フードテックの研究の多くは、将来的に宇宙での食糧生産にも活用されます。そのため、惑星移住などに興味のある方は、大学で食品について学んでみてはいかがでしょうか。
「任意の味を表現できる味ディスプレイ」の開発:明治大学 総合数理学部 宮下芳明教授
https://www.meiji.ac.jp/koho/press/6t5h7p0000342664.html
「フードテック」について学べる大学の学部、学科
食糧問題については、全国の農業大学、農学部や経済大学が取り組んでいます。その中には、太陽光の当たらない場所で野菜などを生産する植物工場などの研究も進められています。

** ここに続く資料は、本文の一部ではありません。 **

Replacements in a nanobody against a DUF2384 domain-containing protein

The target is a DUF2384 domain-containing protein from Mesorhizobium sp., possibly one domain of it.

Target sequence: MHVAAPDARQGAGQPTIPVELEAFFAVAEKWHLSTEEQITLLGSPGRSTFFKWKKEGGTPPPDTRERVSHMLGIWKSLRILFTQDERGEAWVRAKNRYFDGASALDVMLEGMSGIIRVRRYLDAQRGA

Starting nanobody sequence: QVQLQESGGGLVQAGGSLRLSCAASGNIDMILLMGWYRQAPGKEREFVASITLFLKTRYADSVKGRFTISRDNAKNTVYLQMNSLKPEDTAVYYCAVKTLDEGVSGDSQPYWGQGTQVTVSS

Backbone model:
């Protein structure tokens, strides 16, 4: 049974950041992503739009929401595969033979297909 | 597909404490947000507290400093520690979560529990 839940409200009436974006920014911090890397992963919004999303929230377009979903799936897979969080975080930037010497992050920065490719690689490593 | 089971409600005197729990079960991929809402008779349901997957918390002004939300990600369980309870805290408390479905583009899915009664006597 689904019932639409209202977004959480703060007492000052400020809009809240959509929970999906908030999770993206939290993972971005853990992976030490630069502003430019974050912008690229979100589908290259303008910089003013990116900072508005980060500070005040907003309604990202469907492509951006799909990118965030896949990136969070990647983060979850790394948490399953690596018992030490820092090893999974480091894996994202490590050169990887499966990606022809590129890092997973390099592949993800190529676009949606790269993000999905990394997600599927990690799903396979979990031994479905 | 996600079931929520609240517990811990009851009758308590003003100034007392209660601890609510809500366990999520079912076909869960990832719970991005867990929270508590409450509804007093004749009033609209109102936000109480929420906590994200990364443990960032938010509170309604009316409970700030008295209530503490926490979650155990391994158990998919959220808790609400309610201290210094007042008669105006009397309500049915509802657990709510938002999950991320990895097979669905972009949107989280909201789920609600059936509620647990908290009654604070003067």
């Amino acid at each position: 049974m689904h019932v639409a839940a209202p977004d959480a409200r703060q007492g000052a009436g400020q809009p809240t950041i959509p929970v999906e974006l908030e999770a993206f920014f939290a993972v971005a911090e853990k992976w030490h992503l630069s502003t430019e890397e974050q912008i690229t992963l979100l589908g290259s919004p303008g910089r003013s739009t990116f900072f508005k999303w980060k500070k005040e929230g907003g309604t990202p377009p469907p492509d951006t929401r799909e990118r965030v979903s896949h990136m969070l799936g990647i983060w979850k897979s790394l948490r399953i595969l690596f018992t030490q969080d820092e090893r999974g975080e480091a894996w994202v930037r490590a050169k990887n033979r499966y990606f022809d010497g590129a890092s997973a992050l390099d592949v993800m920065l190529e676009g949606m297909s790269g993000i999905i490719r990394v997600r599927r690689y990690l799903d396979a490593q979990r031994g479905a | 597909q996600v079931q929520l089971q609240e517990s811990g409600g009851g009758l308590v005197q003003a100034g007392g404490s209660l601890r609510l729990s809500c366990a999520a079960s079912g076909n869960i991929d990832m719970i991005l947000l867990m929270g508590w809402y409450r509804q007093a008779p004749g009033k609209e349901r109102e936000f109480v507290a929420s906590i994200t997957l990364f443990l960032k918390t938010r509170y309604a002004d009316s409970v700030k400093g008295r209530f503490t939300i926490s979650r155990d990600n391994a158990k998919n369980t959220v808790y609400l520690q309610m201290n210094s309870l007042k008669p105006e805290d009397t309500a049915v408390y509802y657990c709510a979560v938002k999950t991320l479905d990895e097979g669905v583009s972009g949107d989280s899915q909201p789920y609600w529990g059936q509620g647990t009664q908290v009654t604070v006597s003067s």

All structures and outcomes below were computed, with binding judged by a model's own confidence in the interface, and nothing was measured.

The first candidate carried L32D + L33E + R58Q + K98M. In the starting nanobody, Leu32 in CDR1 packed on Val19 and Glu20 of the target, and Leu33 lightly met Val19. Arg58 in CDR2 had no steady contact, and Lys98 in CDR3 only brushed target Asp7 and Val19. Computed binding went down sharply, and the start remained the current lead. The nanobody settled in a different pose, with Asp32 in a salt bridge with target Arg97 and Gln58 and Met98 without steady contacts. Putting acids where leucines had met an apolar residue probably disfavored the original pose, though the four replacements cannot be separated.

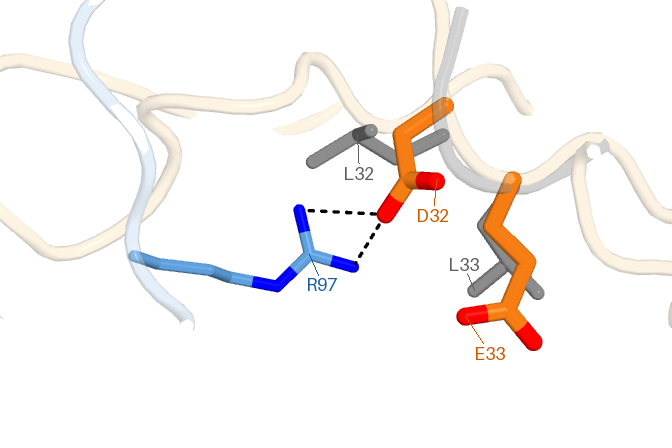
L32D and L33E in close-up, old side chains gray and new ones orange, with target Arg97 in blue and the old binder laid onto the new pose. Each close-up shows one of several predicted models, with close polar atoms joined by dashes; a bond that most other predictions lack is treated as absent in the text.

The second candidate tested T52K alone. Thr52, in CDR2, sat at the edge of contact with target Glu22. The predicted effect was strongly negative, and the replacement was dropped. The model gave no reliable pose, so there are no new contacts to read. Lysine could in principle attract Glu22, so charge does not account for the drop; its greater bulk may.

昆虫食については、生物学や食産業学などの学部でさまざまな研究が進められています。また、企業との連携としては、徳島大学が無印良品と共同で「コオロギせんべい」を開発、販売しています。
また、宇宙開発に取り組む宇宙航空研究開発機構(JAXA)が進める宇宙食料マーケット「Space Food X」には、日清などの企業のほかに、東京理科大学スペースコロニー研究センターや徳島大学宇宙食品産業・栄養学研究センターが取り組んでいます。